Actos I.C.A. 8 de Marzo

Relatos pola Igualdade:

Relato 1: Ganador. Carlos Fernández García

Cando a miña nai se quedou embarazada, o seu xefe púxose irado e xurou non voltar a contratar mulleres. Eu era aínda un cativo cando se comezaron a barruntar as medidas de conciliación e, como a parella traballaba, unha tía avoa tivo que coidar de min. Certo é que se a esta lle xurdía calquera problema acudía a miña nai, pois programar tarefas domésticas non era compartillado polos meus pais. De feito, meu pai sempre se gabou de non ter cambiado un cueiro, mais cada oito de marzo atavía, conscientemente, o seu traxe de avogado cunha gravata morada para ir aos xulgados. Pola contra, miña nai esfórzase por fender esa barreira educativa formándose nunha restra de cursos de igualdade, malia que segue tecendo roupiña rosa para a nosa filla, alardea coa boca pequena do “neneiro” que lle saín ou felicita só a nora pola ben que temos a casa.

 

Relato 2:

Me despierto sudando y pensando: era hoy el día que tenía un juicio?
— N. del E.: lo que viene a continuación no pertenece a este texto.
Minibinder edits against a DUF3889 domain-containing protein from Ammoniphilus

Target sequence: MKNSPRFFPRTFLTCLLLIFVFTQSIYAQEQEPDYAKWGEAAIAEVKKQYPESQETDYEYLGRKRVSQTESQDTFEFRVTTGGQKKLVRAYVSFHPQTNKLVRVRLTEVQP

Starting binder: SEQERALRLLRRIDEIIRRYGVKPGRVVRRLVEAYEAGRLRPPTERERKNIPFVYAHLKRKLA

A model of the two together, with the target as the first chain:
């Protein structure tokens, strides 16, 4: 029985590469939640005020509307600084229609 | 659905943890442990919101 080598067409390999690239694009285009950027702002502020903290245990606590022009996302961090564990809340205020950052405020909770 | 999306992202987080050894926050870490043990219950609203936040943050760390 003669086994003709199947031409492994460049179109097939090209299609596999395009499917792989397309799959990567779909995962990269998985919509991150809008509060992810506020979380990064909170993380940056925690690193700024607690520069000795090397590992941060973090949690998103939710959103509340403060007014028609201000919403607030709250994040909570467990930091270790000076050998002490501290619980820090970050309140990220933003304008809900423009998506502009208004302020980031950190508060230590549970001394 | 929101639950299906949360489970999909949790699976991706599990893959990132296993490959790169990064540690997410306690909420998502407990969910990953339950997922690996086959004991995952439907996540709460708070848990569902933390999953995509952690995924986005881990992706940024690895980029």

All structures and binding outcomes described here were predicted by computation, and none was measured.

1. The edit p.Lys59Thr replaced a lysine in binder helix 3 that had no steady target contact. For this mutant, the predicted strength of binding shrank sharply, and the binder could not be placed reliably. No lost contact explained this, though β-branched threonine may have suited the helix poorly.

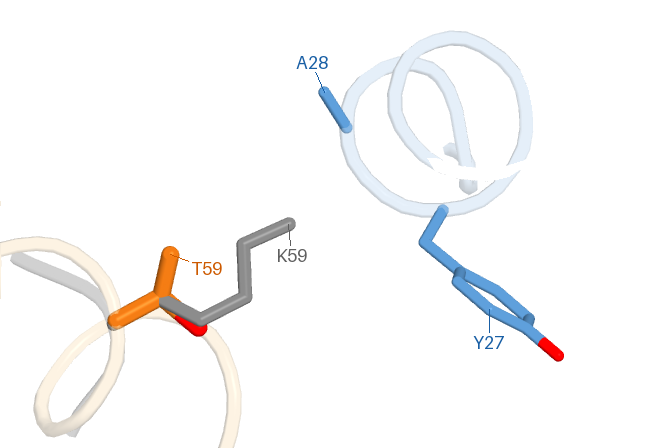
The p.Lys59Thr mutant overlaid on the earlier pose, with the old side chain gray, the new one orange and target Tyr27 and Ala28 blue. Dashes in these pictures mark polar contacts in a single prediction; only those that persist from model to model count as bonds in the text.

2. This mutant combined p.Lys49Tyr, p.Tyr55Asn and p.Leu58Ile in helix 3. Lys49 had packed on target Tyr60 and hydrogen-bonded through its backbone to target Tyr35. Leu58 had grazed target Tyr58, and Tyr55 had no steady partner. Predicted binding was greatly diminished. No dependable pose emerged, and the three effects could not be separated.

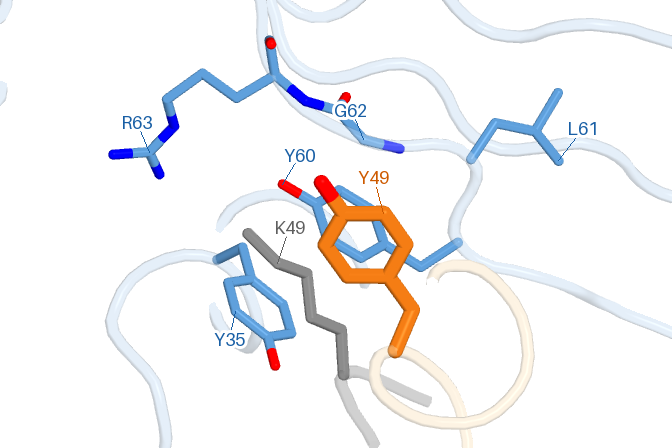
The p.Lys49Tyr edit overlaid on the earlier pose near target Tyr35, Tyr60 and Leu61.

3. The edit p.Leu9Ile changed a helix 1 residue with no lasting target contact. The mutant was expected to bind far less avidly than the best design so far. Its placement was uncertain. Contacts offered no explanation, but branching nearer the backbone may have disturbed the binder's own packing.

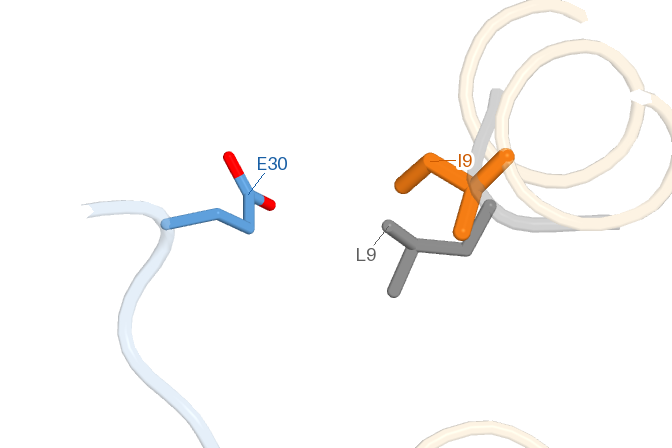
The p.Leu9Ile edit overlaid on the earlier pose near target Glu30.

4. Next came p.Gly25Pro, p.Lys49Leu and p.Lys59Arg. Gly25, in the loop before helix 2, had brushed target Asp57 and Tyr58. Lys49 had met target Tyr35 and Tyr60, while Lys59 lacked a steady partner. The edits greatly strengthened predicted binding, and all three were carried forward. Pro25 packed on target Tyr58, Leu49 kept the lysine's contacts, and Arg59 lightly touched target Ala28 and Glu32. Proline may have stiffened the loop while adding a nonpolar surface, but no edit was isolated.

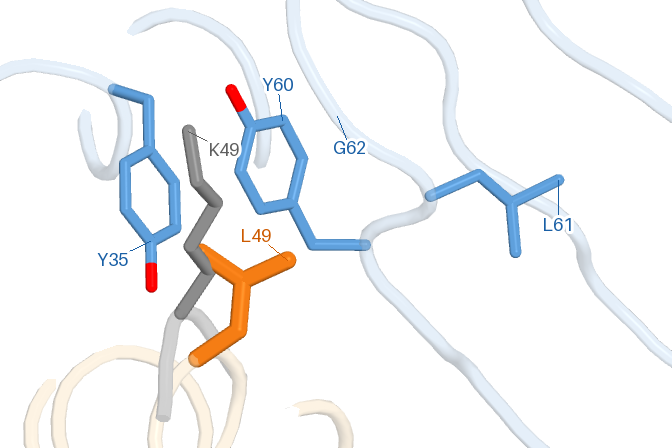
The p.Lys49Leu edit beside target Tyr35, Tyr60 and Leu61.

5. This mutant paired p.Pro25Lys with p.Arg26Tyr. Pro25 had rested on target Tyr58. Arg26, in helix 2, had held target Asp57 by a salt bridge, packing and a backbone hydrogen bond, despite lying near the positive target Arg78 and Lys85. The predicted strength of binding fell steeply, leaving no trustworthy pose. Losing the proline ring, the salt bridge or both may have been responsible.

Ah no, que hoy es domingo, casi me veo vistiéndome a toda prisa y cogiendo el coche para ir dirección a los Juzgados.

Todos y cada uno de los días hábiles de nuestra vida laboral procedemos, no sin dificultad, a programar nuestra jornada entre juicios, clientes, estudio del asunto, y no nos podemos olvidar de la conciliación familiar, la integración de todo ello nos hace ser casi unos seres extraordinarios.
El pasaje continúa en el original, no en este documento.